New York State courts interpreting the Code of Professional Responsibility have reached similar results. See e.g., Tremont Electric, Inc. v. Rampinelli Elec. Co., 142 Misc.2d 80, 81, 536 N YS.2d 383, 384 (N.Y. Sup. Ct. 1988) (counsel allowed to withdraw as attorney for individual defendant based on failure of defendant to compensate attorney for legal services). Courts have permitted attorneys to withdraw where they have not been paid and have been subject to abusive and hostile conduct by the client. See e.g., Holmes v. Y.J.A. Realty Corp., 128 A.D.2d 482, 483, 513 N.Y.S.2d 415, 416 (1st Dept. 1987) (court permits attorney to withdraw when payment demanded and client in arrears verbally abuses attorney); Kolomick v. Kolomick, 133 A.D.2d 69, 70, 518 N YS.2d 413 (2d Dept. 1987) (court properly relieved counsel when plaintiff's own papers indicated unproductive relationship and completion of matters impossible). A breach in trust or challenged loyalty may also provide a reason to withdraw. See Hunkins v. Lake Placid Vacation Corp., 120 A.D.2d 199, 201, 508 N YS.2d 335, 337 (3d Dept. 1986); Matarrese v. Wilson, 202 Misc. 994, 996-997, 118 N.Y.S.2d 5, 8 (N.Y. Sup. Ct. 1952).

The affidavits filed on this motion establish that the relationship between the parties has deteriorated beyond repair. McGuire alleges numerous mishandlings of his legal representation and his dissatisfaction is marked by animosity and vituperative letters documenting the hostility that exists between him and counsel. Moreover, McGuire has refused steadfastly to make any payments, provide any assurances that he would make any future payments, or acknowledge such payments were due. Indeed, McGuire had refused to discuss the issue prior to the withdrawal motion and according to M & H McGuire has no intention of honoring the retainer agreement requiring McGuire to pay for services rendered. Finally, McGuire has retained new counsel.

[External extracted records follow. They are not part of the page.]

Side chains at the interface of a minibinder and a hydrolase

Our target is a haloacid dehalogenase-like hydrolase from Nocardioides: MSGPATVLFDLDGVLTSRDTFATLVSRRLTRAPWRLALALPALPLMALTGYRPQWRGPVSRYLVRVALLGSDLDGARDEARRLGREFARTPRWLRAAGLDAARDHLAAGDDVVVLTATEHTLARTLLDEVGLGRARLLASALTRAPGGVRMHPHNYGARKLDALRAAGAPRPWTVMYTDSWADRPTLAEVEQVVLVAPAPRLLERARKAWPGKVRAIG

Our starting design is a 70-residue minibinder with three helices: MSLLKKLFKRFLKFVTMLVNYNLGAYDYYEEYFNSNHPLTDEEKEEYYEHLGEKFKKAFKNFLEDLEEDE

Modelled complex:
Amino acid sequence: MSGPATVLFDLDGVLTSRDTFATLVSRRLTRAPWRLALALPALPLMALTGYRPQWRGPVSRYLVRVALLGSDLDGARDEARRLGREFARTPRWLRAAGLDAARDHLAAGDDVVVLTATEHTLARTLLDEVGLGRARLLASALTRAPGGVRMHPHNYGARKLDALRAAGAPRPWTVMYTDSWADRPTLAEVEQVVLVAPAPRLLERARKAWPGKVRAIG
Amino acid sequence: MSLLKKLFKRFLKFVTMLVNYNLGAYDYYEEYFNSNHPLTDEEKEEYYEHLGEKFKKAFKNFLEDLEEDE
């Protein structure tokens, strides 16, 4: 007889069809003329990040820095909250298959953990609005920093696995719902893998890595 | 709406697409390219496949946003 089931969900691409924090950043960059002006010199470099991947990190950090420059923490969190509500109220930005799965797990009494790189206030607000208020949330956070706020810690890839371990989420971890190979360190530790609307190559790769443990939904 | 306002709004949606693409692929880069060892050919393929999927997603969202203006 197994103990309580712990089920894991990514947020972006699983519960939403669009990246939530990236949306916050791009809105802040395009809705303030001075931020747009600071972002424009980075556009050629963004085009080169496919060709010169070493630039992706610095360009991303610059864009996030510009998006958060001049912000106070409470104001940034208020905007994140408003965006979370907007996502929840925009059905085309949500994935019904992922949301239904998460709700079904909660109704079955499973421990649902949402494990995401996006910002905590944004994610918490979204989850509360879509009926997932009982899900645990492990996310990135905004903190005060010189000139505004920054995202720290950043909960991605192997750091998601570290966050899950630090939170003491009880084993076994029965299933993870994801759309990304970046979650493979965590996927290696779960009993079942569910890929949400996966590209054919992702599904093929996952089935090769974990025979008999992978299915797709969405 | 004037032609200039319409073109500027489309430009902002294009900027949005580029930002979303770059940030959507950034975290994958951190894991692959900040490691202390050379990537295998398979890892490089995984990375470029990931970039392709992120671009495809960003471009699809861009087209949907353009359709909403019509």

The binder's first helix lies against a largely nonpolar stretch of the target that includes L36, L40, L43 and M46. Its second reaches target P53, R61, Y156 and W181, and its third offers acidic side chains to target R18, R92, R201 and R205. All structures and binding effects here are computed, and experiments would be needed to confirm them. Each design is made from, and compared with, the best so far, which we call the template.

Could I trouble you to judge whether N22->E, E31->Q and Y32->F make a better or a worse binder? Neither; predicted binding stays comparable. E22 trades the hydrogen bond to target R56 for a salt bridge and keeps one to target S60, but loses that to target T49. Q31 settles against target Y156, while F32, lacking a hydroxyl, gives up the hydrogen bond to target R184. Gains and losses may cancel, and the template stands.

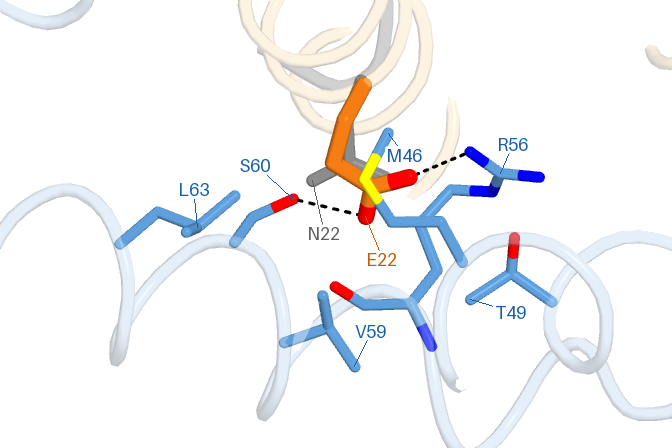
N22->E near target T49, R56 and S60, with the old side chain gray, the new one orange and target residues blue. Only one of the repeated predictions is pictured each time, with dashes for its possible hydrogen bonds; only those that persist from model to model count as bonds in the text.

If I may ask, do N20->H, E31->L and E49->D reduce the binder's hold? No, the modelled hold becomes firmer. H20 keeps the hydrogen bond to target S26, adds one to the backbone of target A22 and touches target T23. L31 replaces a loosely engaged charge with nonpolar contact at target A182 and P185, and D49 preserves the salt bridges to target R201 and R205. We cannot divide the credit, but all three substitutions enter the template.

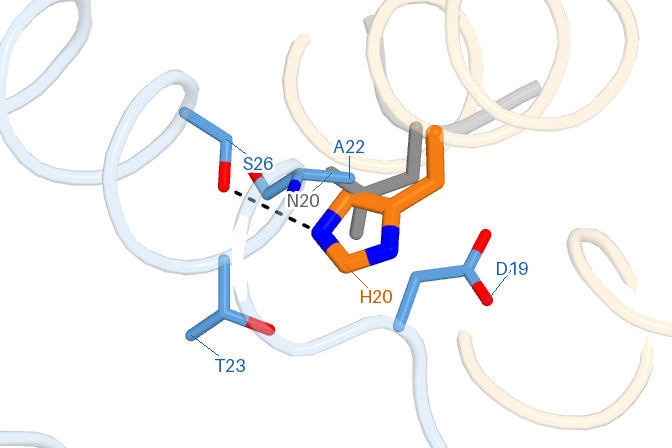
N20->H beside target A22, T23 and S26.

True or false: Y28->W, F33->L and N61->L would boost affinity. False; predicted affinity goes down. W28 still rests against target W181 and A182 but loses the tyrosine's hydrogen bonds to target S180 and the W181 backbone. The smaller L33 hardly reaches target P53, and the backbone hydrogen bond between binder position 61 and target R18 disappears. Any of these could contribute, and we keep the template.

McGuire sets forth alleged improprieties of M & H too numerous to discuss in detail yet amounting to charges that M & H has failed to abide by the retainer agreement, that M & H has neither performed legal services deserving of the fee paid nor provided a monthly accounting of the fee calculated, and that M & H has misrepresented the nature of its representation. Irrespective of the merits of these allegations, McGuire does not deny that there exists a dispute over the fees owed and whether they are owed. Although McGuire's recent affidavit states that he is now confident the "breakdown" can be repaired, his dissatisfaction over his representation is not addressed properly in opposition to a motion for withdrawal. Further, no grounds for reopening the default have been set forth.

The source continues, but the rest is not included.